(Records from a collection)

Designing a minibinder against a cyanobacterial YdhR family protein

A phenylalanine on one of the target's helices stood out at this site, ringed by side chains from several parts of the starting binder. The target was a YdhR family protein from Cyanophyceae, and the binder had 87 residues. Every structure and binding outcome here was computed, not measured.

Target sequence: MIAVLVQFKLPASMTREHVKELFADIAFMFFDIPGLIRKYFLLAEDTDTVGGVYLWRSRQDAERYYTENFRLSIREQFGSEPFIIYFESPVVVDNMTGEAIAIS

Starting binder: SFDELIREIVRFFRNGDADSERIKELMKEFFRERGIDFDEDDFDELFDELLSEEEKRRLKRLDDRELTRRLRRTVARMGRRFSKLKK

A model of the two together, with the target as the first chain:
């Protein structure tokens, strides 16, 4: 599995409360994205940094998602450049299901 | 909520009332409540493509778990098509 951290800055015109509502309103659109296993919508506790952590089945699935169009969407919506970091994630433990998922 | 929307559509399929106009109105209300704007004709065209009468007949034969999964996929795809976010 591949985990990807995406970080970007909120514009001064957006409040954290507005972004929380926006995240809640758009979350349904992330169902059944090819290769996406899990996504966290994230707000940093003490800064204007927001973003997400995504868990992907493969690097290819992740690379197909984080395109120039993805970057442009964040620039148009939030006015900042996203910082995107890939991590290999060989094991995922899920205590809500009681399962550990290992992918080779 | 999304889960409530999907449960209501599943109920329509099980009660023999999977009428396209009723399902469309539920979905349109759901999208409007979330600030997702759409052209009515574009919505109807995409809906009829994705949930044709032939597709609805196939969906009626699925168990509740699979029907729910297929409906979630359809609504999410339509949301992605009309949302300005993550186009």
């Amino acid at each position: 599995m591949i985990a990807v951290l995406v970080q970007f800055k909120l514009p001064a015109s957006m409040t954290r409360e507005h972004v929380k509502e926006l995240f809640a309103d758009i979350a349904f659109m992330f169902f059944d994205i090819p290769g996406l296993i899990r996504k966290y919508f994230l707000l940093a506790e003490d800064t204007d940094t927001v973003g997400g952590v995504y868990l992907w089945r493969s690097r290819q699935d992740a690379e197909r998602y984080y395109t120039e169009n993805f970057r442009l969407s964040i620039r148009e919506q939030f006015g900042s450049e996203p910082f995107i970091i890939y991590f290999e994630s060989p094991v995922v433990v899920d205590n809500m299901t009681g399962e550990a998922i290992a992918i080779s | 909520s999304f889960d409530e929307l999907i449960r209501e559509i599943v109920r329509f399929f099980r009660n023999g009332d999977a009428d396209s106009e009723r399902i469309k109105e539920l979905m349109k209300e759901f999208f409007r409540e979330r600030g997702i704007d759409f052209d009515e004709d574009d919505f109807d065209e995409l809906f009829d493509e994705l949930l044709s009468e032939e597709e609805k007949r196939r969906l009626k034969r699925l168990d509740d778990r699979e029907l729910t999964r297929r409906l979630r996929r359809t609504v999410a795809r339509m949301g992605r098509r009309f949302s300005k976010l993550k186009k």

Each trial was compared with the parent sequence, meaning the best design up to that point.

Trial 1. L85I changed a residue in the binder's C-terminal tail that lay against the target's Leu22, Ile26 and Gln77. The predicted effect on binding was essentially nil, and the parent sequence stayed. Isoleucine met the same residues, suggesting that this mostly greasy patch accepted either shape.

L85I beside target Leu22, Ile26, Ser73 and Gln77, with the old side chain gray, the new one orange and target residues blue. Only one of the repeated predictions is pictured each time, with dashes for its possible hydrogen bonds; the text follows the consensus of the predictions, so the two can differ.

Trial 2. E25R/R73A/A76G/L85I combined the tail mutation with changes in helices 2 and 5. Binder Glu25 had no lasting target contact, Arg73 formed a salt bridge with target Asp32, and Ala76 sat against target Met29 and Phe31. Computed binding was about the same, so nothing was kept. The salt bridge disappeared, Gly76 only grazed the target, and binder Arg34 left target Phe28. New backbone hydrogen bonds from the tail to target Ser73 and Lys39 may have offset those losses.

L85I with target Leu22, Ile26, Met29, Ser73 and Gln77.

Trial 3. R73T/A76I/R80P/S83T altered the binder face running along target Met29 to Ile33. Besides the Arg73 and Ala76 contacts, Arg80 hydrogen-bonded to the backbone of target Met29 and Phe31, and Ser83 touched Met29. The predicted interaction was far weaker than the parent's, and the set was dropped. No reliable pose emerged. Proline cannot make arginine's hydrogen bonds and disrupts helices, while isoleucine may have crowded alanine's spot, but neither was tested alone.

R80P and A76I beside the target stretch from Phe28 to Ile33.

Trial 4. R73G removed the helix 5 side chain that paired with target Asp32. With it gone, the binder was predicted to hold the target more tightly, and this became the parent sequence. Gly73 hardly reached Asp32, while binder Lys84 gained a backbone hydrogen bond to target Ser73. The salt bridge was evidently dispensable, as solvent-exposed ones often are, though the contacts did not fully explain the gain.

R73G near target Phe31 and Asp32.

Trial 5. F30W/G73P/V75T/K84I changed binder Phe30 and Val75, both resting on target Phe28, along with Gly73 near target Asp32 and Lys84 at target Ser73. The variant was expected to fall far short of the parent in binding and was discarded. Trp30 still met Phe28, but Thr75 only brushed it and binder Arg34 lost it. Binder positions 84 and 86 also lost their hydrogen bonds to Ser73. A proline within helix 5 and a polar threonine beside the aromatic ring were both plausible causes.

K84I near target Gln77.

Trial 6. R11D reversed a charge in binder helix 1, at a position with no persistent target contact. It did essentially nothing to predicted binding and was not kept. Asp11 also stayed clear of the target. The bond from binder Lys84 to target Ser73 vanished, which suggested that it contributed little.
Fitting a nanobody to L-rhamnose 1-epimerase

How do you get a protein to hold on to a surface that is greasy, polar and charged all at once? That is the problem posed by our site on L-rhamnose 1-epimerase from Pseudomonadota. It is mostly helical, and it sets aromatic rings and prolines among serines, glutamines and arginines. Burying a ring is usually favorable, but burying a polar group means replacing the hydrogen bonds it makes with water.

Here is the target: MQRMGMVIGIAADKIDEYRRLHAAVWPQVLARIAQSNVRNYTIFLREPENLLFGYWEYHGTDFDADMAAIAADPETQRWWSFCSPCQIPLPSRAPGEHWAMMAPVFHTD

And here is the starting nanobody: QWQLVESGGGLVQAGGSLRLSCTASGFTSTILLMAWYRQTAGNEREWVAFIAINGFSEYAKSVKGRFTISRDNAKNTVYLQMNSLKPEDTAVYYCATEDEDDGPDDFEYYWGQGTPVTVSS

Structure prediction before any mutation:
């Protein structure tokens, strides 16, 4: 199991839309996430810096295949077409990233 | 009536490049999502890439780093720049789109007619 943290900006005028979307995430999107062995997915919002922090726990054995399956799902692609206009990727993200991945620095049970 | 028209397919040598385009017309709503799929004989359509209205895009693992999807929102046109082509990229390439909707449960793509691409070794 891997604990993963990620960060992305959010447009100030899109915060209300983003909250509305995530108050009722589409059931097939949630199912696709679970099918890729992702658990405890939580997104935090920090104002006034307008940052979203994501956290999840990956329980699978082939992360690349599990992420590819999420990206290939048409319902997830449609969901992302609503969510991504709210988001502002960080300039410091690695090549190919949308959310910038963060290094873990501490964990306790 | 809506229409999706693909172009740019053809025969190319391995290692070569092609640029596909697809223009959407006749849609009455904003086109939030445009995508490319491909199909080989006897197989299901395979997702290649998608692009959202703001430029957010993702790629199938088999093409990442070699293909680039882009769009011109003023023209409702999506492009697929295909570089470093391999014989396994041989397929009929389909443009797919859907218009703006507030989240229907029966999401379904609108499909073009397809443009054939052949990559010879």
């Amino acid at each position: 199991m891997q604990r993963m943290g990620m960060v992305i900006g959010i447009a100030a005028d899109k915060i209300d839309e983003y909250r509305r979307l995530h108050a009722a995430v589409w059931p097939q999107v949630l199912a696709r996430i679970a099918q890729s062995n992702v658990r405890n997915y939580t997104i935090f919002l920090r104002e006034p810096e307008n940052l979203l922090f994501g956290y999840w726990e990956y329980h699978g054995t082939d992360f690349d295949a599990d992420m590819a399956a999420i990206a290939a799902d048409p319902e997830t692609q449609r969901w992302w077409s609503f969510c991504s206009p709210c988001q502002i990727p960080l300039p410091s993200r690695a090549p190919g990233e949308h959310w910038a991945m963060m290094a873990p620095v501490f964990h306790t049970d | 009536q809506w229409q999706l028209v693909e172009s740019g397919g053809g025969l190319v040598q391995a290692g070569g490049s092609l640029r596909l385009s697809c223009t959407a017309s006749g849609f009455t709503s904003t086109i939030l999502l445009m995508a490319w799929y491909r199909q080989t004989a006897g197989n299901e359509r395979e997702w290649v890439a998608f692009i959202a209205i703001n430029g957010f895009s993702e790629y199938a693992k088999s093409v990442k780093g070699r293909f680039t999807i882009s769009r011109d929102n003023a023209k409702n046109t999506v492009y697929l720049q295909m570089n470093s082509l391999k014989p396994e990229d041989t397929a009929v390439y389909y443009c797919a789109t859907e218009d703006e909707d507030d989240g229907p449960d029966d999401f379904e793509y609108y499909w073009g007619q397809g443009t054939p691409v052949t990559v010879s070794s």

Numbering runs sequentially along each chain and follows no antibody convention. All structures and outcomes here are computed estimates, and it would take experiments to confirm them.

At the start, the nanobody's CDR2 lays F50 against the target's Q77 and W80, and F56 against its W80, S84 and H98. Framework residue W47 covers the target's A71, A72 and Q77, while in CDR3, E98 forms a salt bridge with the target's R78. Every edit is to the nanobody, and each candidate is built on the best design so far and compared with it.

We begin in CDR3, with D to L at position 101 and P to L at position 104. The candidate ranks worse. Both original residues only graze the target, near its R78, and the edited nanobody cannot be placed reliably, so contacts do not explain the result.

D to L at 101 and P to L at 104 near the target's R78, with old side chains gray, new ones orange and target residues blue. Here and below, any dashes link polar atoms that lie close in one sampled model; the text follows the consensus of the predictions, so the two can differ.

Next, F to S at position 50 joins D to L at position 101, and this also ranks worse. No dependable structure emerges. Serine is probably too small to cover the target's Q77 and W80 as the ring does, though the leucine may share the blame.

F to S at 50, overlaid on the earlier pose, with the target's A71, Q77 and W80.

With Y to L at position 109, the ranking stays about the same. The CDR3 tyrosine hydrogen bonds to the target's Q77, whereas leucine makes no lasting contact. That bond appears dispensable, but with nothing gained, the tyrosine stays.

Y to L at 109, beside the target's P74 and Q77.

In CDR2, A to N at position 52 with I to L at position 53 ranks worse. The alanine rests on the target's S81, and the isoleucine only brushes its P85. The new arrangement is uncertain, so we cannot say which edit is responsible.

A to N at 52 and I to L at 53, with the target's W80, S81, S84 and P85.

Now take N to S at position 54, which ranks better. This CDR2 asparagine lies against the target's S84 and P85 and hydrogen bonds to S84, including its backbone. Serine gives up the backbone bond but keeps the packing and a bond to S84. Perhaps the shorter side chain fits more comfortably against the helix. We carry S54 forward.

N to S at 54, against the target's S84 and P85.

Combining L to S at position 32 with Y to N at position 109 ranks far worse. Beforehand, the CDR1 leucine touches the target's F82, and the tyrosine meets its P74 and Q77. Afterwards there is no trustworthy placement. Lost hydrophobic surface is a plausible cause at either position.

(PROBLEM)
All lines from the one that holds "Y to L at 109, beside" through the end of the records are to be returned exactly, including both boundary lines, and no others.

(PROBLEM SOLUTION)
Y to L at 109, beside the target's P74 and Q77.

In CDR2, A to N at position 52 with I to L at position 53 ranks worse. The alanine rests on the target's S81, and the isoleucine only brushes its P85. The new arrangement is uncertain, so we cannot say which edit is responsible.

A to N at 52 and I to L at 53, with the target's W80, S81, S84 and P85.

Now take N to S at position 54, which ranks better. This CDR2 asparagine lies against the target's S84 and P85 and hydrogen bonds to S84, including its backbone. Serine gives up the backbone bond but keeps the packing and a bond to S84. Perhaps the shorter side chain fits more comfortably against the helix. We carry S54 forward.

N to S at 54, against the target's S84 and P85.

Combining L to S at position 32 with Y to N at position 109 ranks far worse. Beforehand, the CDR1 leucine touches the target's F82, and the tyrosine meets its P74 and Q77. Afterwards there is no trustworthy placement. Lost hydrophobic surface is a plausible cause at either position.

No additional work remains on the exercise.